Four critical factors are as follows:
- Vaccine development: When a vaccine is finally developed and distributed, this will be a great relief to consumers and businesses. There's a reason why markets tend to spike on positive vaccine news; investors are looking for signs the pandemic crisis will begin to fade as a vaccine is distributed.
- Virus prevalence: As the United States continues to grapple with the current COVID-19 outbreak, sentiment and conditions are impacted greatly by the path of virus infection. The news as of late has not been positive with over 60,000 new cases in the United States alone on a one-day basis*. Until virus infection levels moderate, or the curve truly begins to flatten, this will continue to be a major volatility trigger.
- Economic Recovery/Slow Down: There is no doubt that the pandemic has significantly impacted economic conditions. Now the next phase begins: How well will the economy recover from a horrible 2020 virus outbreak?

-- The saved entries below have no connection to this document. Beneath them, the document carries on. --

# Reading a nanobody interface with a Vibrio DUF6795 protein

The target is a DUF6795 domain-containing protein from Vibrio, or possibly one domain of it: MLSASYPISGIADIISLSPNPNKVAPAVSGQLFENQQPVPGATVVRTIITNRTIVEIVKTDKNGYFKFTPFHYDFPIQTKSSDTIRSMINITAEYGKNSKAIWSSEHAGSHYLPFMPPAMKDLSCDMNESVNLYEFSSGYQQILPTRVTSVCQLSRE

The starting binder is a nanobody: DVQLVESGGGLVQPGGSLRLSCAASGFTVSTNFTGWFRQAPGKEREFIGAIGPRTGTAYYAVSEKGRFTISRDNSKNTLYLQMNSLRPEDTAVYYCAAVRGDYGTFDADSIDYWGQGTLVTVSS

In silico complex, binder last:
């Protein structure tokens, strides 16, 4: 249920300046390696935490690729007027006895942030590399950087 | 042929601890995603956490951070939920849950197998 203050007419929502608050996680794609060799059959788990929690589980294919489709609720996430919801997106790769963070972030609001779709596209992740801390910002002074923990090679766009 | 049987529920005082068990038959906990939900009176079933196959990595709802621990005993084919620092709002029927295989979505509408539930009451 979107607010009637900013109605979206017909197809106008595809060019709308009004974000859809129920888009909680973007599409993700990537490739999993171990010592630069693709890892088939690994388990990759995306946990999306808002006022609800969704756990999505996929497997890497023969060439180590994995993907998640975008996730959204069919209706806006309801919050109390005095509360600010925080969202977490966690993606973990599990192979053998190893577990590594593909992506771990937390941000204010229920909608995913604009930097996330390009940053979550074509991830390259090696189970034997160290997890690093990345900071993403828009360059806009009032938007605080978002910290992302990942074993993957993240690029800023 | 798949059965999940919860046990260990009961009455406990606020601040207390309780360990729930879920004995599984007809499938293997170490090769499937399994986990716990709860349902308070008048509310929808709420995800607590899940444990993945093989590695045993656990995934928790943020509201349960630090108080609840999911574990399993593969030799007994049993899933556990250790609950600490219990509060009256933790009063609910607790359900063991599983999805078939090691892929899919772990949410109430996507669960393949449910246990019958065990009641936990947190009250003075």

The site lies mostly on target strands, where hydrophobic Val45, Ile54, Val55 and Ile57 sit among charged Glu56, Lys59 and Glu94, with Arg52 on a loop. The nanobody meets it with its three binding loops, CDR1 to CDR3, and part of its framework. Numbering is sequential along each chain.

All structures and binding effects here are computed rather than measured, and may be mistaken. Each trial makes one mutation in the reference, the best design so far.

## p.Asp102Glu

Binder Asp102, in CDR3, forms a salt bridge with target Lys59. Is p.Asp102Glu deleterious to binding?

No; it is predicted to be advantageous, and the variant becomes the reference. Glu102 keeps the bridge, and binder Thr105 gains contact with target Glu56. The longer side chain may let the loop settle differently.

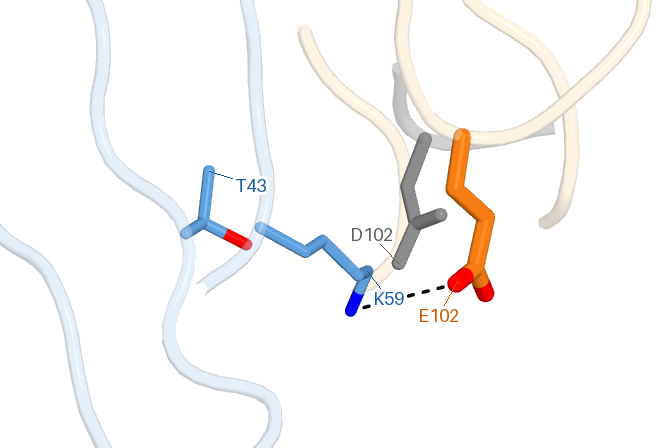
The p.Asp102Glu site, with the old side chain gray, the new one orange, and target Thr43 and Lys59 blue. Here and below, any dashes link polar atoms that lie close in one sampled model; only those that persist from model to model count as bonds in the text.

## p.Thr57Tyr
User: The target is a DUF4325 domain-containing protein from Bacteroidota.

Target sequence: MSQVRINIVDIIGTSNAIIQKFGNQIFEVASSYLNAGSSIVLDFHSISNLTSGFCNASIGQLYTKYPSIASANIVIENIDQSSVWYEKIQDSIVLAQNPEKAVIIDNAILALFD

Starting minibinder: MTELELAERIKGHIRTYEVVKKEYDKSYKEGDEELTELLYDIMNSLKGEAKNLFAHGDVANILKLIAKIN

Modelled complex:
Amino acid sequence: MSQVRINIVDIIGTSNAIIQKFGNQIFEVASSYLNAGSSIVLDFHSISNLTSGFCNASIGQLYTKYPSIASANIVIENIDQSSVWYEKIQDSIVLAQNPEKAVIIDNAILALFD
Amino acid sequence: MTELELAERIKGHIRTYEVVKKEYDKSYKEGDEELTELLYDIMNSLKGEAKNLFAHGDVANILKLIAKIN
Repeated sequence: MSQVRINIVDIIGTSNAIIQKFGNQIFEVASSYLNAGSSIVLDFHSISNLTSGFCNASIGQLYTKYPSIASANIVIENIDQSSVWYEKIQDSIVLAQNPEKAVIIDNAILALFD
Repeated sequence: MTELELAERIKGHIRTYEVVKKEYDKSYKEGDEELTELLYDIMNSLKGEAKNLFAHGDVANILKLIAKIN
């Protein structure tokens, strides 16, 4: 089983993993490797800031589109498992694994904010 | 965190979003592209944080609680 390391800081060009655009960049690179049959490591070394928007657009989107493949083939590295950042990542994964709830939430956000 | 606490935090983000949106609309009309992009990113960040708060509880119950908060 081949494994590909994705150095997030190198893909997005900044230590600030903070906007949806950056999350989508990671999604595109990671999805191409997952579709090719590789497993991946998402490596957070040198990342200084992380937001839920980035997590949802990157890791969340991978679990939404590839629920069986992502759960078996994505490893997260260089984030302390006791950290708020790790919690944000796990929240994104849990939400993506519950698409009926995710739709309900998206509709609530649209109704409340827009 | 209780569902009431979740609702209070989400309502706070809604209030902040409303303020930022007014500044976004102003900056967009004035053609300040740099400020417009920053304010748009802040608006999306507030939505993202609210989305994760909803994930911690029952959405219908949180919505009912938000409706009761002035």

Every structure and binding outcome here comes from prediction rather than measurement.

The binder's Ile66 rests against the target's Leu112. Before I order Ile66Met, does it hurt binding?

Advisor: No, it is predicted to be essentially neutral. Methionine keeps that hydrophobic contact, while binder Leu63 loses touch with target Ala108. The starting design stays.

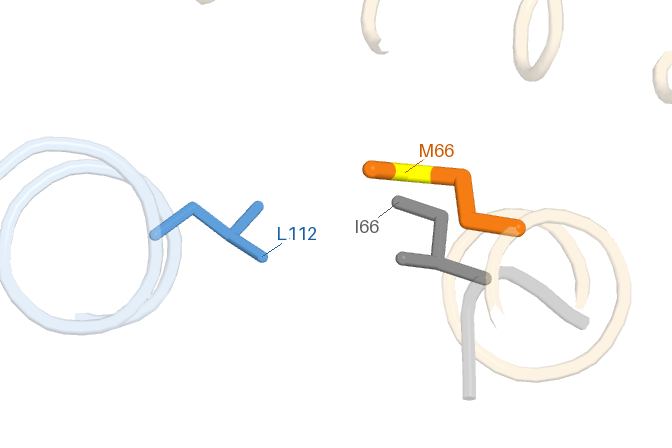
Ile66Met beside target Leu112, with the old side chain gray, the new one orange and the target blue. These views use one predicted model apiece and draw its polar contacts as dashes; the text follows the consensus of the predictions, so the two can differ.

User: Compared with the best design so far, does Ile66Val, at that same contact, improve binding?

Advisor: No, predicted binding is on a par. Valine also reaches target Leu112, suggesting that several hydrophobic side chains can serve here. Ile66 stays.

Economic news will give clues as to the overall trajectory of economic recovery post pandemic. Remember, the markets tend to look 9 to 12 months ahead which is why the markets have rallied in the last three months.
- Jobless claims: The US economy is a consumption economy. When consumers and businesses begin to emerge from shelter in place orders, this will begin to positively impact unemployment rates. An unemployment rate in the single digits would be considered a major victory. Markets will be watching carefully to see if employment levels begin to return to normal.
A graphic illustration of these four factors is listed below. You will note that we have assigned percentages associated with each factor. At present, we believe this is the weight that should be assigned to each of these factors as we assess overall volatility. This weighting assessment is adjusted on an ongoing basis as we examine volatility risk triggers.
One important item to keep in mind is election volatility. This year's election cycle is bound to be without precedent and will likely lead to swings in markets and increased levels of volatility based on projected election outcomes. You can expect political news to impact markets. We are assessing the probabilities of different legislative and administration outcomes and our analysis will help guide our investment strategy in the fall of 2020.
We think the most obvious statement is that markets will continue to be volatile. You can count on this and I expect you to see significant swings and increased panic/euphoria. In an environment riddled with uncertainty, we believe positioning portfolios in assets that have strong cash flow, sector tailwinds, prudent corporate strategies, and dividend streams makes sense. We will continue to adjust as conditions dictate.